Android-Anwendungen in der Cloud testen Canonical bringt Anbox Cloud Appliance zu AWS

Redakteur: Stephan Augsten

Mit der Anbox Cloud Appliance stellt Canonical eine kleine Version der Android-Virtualisierungslösung über den AWS-Marktplatz bereit. Über die Container-basierte Appliance lassen sich Android Apps vom Prototyp bis zur Produktionsreife bringen.

Firmen zum Thema

Mithilfe der Anbox Cloud Appliance lassen sich Android-Umgebungen direkt bei AWS virtualisieren.
Mithilfe der Anbox Cloud Appliance lassen sich Android-Umgebungen direkt bei AWS virtualisieren.
(Bild: Canoncial / Anbix)

Die Anbox Cloud Appliance dient als Development-Sandbox, um die Ausführung von Android Apps virtualisieren und somit auf Herz und Nieren testen zu können. Die Entwickler können ihre Android-Apps hochladen, Android-Geräte konfigurieren und virtualisieren und die grafische Ausgabe in Echtzeit auf Web- oder Mobil-Clients streamen.
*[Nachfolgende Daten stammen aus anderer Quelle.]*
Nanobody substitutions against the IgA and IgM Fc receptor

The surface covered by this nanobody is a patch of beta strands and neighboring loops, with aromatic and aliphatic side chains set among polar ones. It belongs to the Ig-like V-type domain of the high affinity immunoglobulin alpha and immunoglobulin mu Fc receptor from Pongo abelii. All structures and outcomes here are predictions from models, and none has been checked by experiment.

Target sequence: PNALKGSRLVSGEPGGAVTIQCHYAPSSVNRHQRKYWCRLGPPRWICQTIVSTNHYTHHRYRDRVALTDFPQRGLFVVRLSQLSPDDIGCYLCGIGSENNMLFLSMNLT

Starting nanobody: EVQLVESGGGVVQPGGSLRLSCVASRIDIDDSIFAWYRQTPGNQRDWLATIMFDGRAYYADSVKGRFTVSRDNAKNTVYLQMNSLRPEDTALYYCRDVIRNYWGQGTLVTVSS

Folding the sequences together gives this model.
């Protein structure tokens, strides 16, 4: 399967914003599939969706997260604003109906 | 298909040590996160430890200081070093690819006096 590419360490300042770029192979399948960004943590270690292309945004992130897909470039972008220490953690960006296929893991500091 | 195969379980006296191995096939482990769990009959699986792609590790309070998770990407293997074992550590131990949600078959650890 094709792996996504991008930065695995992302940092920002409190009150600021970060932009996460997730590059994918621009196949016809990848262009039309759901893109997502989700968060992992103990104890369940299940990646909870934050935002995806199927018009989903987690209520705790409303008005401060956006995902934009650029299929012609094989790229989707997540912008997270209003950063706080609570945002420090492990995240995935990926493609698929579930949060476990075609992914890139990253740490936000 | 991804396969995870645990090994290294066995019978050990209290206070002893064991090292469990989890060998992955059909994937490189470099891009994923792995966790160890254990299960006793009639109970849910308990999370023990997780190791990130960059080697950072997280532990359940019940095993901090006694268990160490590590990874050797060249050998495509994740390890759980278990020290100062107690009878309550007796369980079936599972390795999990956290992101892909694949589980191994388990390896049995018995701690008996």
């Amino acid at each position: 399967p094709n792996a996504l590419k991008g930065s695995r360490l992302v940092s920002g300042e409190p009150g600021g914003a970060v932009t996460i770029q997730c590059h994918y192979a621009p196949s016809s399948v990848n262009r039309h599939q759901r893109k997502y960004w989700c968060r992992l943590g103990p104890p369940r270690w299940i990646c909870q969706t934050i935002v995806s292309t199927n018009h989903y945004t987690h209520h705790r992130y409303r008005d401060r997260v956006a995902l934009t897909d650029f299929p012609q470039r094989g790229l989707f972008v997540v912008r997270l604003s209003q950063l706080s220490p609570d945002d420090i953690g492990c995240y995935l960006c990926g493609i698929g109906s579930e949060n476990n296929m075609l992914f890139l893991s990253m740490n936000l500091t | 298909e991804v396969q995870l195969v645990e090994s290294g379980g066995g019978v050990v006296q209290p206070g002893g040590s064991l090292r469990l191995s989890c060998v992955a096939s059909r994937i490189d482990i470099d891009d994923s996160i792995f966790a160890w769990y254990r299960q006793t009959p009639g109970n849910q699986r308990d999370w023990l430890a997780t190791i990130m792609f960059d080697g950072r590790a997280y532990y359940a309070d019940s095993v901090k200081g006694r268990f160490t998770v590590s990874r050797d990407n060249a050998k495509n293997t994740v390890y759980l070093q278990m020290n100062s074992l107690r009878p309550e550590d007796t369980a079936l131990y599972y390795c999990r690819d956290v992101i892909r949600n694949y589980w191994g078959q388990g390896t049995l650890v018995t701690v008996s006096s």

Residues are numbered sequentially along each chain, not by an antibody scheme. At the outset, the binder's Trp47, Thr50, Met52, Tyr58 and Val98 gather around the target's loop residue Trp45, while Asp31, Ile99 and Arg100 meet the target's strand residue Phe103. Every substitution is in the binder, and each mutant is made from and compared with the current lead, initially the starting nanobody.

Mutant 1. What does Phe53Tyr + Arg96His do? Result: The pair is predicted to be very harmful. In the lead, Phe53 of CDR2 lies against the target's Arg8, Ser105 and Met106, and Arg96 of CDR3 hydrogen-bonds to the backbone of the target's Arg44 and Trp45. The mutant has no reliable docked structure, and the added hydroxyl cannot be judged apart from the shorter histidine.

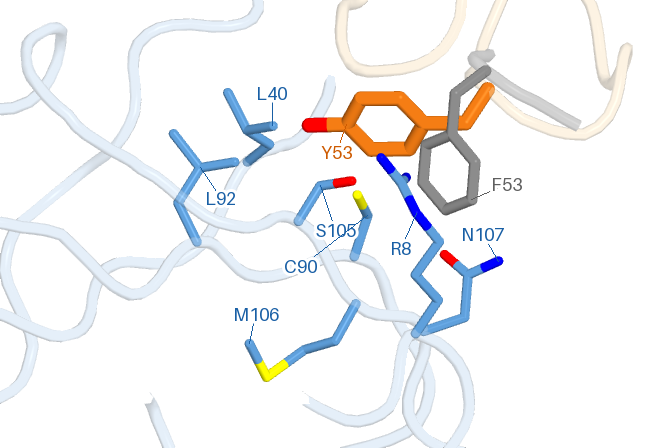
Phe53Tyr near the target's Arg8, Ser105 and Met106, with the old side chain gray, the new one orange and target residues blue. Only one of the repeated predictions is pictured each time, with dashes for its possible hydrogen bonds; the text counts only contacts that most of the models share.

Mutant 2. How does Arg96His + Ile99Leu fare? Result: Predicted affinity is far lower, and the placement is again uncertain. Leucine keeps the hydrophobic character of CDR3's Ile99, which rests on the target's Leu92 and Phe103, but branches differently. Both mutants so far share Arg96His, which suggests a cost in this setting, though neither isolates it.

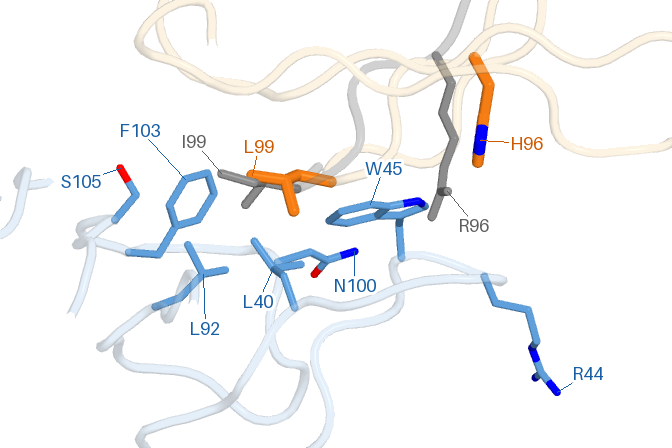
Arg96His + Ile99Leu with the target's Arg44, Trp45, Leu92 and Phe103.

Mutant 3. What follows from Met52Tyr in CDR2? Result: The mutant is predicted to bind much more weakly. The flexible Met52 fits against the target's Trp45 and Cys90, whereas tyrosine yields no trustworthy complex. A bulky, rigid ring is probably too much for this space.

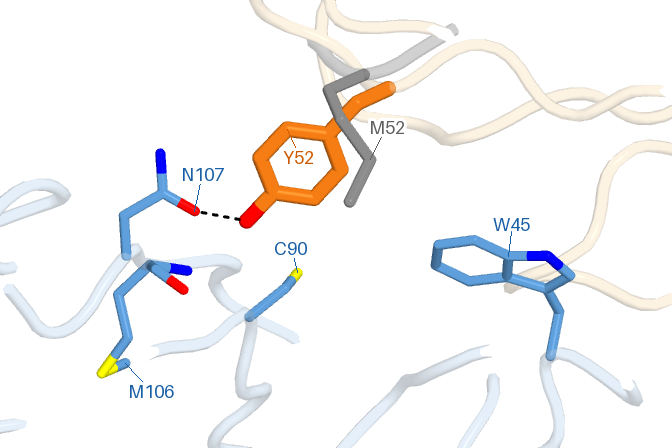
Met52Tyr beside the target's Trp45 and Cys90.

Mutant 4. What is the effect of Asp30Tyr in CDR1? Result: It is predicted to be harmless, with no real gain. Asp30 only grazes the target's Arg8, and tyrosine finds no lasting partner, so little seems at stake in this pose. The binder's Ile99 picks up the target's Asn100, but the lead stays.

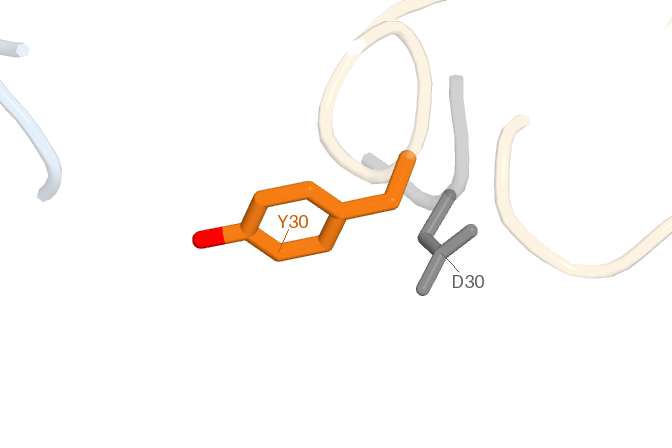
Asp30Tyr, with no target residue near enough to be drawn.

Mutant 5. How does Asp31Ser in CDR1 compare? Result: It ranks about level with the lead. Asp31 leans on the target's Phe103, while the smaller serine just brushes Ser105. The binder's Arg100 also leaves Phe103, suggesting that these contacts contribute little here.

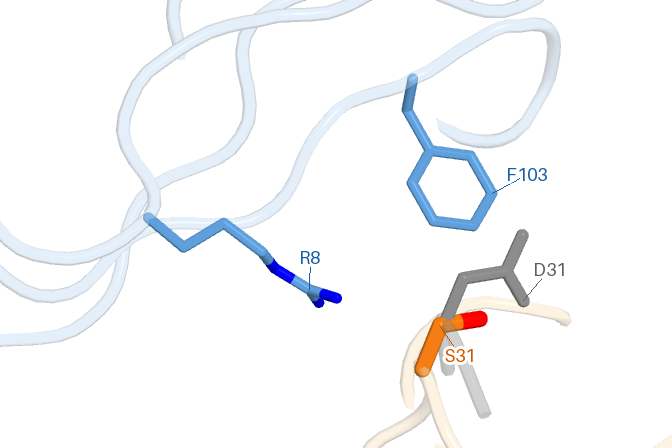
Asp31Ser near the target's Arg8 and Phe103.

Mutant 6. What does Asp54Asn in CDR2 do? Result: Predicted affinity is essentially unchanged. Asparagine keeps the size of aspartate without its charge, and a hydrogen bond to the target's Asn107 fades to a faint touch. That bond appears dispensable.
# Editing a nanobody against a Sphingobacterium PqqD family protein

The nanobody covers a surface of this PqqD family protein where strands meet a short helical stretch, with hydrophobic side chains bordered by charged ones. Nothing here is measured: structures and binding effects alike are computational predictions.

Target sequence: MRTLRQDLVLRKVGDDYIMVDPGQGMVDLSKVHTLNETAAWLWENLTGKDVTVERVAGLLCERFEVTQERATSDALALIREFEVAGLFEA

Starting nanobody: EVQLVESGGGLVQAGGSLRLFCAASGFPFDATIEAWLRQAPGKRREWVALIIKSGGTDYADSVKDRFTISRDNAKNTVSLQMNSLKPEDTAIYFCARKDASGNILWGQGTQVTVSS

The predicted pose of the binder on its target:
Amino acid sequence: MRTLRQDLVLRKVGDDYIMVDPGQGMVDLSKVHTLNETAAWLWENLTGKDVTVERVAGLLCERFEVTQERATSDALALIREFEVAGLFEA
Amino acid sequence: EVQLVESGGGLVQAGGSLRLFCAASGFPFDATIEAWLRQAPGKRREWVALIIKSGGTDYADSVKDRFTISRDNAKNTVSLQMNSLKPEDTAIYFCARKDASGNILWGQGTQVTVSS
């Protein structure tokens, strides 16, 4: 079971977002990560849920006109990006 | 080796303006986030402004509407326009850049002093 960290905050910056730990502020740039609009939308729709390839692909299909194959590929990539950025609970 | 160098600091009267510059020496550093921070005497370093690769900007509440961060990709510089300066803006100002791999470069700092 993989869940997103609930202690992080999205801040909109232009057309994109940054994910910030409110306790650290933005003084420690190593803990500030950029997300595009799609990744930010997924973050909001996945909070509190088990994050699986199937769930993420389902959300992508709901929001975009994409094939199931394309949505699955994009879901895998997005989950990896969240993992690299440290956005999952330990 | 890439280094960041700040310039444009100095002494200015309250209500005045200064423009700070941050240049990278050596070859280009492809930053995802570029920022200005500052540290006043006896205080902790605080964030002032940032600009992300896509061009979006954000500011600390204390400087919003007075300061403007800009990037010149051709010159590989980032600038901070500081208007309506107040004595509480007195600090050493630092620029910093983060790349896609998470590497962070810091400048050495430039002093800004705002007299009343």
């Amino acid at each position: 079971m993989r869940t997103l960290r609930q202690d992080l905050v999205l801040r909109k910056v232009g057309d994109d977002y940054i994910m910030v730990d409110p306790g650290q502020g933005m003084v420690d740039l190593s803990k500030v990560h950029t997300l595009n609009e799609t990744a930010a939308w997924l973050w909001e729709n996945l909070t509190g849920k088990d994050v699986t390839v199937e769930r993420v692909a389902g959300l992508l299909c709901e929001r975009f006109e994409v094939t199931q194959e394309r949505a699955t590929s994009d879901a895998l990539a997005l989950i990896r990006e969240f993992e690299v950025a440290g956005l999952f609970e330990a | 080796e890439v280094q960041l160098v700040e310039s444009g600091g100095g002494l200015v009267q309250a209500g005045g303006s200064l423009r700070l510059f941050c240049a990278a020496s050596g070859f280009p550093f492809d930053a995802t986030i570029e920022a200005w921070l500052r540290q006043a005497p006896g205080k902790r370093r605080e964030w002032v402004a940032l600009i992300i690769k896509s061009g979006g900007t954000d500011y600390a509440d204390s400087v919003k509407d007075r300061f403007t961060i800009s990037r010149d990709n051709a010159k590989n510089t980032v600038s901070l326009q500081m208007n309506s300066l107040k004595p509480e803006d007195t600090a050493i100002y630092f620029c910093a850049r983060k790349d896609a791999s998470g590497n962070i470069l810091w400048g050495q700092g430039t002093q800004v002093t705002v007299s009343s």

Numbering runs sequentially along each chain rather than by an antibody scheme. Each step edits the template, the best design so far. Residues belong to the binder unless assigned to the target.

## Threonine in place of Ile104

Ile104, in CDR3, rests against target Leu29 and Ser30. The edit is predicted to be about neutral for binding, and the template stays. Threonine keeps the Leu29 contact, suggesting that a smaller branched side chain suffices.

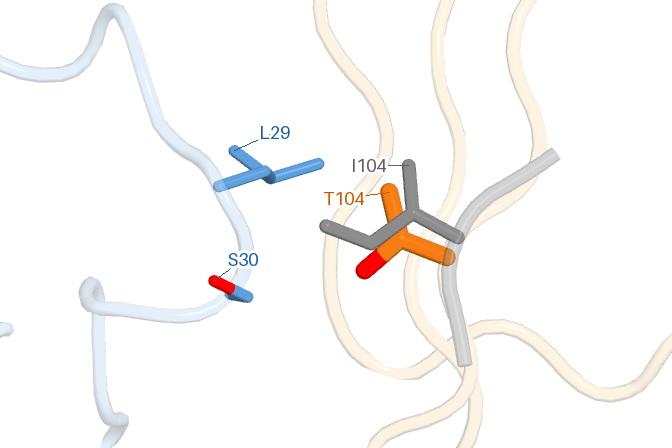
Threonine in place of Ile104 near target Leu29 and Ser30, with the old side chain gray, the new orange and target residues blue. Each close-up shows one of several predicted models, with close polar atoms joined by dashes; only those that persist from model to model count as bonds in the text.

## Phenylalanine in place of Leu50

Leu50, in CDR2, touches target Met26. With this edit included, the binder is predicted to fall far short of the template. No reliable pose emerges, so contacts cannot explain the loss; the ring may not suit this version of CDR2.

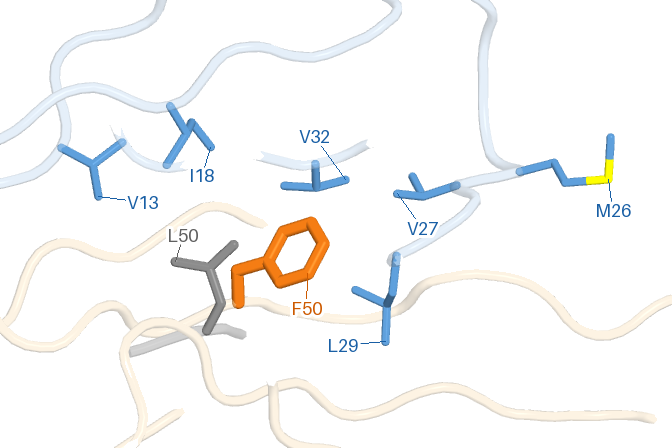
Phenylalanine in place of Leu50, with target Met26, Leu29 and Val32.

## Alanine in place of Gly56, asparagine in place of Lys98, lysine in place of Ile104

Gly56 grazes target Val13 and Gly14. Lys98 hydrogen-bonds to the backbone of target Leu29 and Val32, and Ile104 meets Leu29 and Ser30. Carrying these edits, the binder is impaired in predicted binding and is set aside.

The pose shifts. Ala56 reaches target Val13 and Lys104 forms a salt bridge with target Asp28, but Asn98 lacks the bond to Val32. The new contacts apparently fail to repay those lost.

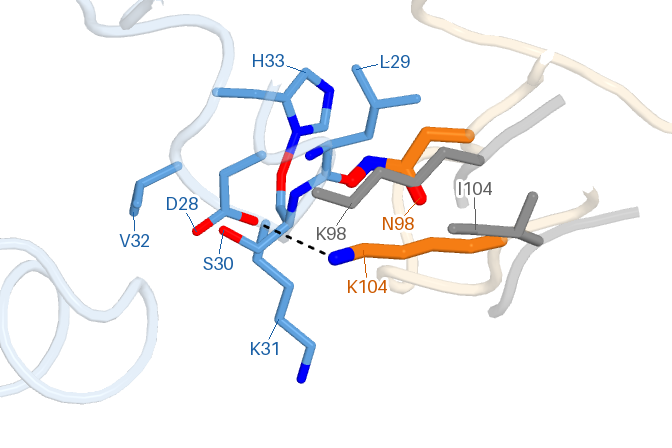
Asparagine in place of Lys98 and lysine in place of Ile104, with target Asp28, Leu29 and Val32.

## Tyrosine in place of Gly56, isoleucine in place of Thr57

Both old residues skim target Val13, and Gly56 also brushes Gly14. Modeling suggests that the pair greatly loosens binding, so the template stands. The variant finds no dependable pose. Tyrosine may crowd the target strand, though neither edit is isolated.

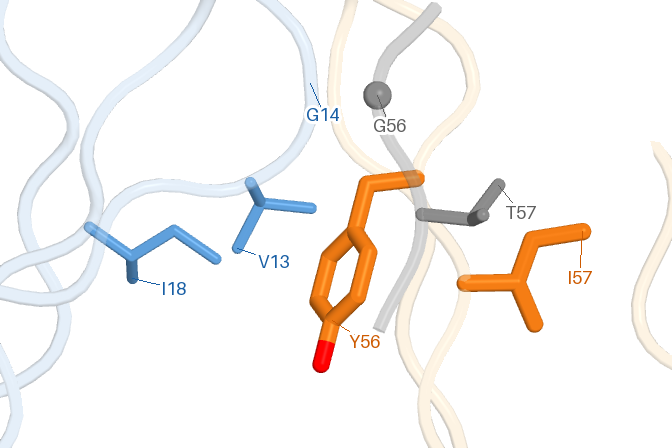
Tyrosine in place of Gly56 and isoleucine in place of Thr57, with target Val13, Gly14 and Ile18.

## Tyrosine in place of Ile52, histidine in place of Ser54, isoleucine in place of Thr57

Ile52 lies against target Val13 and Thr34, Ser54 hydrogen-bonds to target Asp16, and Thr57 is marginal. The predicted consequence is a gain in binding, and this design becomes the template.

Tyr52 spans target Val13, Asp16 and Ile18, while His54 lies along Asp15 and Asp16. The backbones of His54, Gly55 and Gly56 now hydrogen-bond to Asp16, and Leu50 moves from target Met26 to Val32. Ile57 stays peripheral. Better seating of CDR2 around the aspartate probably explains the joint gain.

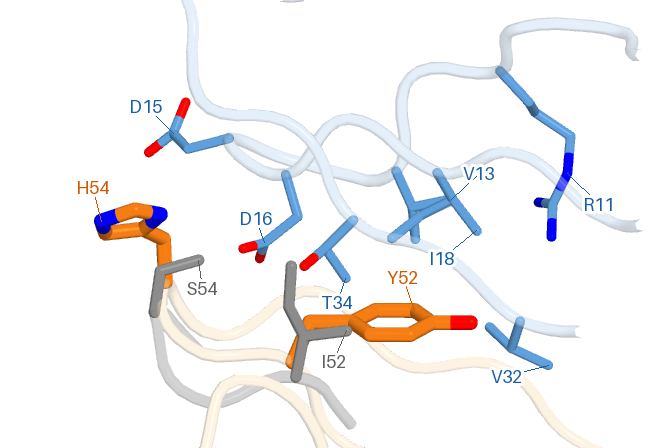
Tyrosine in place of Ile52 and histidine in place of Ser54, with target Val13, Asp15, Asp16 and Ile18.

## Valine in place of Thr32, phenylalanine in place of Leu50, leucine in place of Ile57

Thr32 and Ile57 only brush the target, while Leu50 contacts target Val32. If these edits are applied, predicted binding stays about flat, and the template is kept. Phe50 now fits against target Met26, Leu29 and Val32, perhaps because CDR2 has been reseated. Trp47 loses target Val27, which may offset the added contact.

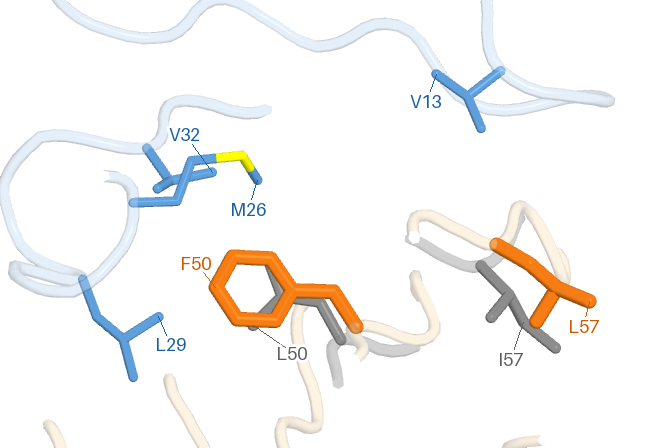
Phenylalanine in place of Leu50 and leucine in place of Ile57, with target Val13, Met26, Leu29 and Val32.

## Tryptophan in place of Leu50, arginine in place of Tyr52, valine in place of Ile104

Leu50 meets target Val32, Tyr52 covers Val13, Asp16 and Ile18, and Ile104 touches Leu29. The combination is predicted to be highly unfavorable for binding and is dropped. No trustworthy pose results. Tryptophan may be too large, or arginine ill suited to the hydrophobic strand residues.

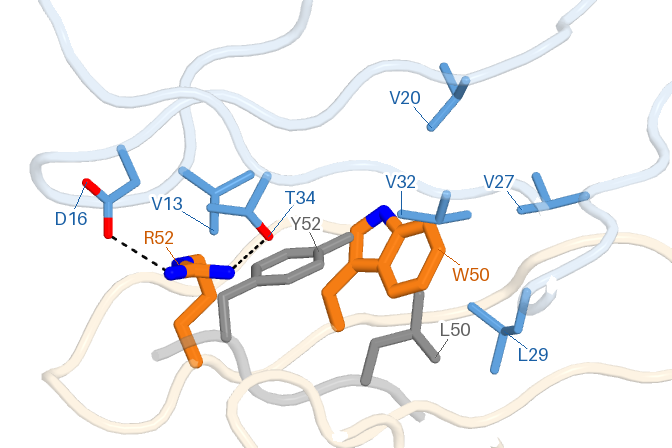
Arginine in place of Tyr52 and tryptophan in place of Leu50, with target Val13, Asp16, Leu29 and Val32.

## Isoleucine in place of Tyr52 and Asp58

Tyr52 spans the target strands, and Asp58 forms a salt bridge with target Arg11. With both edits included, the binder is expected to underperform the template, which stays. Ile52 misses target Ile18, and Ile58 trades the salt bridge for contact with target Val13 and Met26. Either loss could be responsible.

Je nach persönlichen Vorlieben ist es dabei möglich, eine Kommandozeile (Command Line Interface, CLI) oder auch eine webbasierte Benutzerschnittstelle (Web User Interface, UI) zu nutzen. Darüber lassen sich die Android-Anwendungen in der Cloud verwalten und betreiben.

Die Anbox Cloud Appliance ist eine kleine Version der Anbox Cloud von Canonical. Sie basiert auf Ubuntu Pro und verfügt über alle sicherheitsrelevanten Funktionen des Basisbetriebssystems. Dazu gehören die Verfügbarkeit von Sicherheitsupdates für zehn Jahre und der Zugang zu Kernel-Live-Patches.

Dank der Distribution über den AWS Marketplance besteht Zugriff auf eine große Anzahl von Instanztypen, einschließlich ARM- und x86-CPU- sowie NVIDIA-GPU-Support. Letztere ermöglichen hardwarebeschleunigtes Rendering, während die Videocodierung eine Cloud-Streaming-Lösung mit geringer Latenz bietet.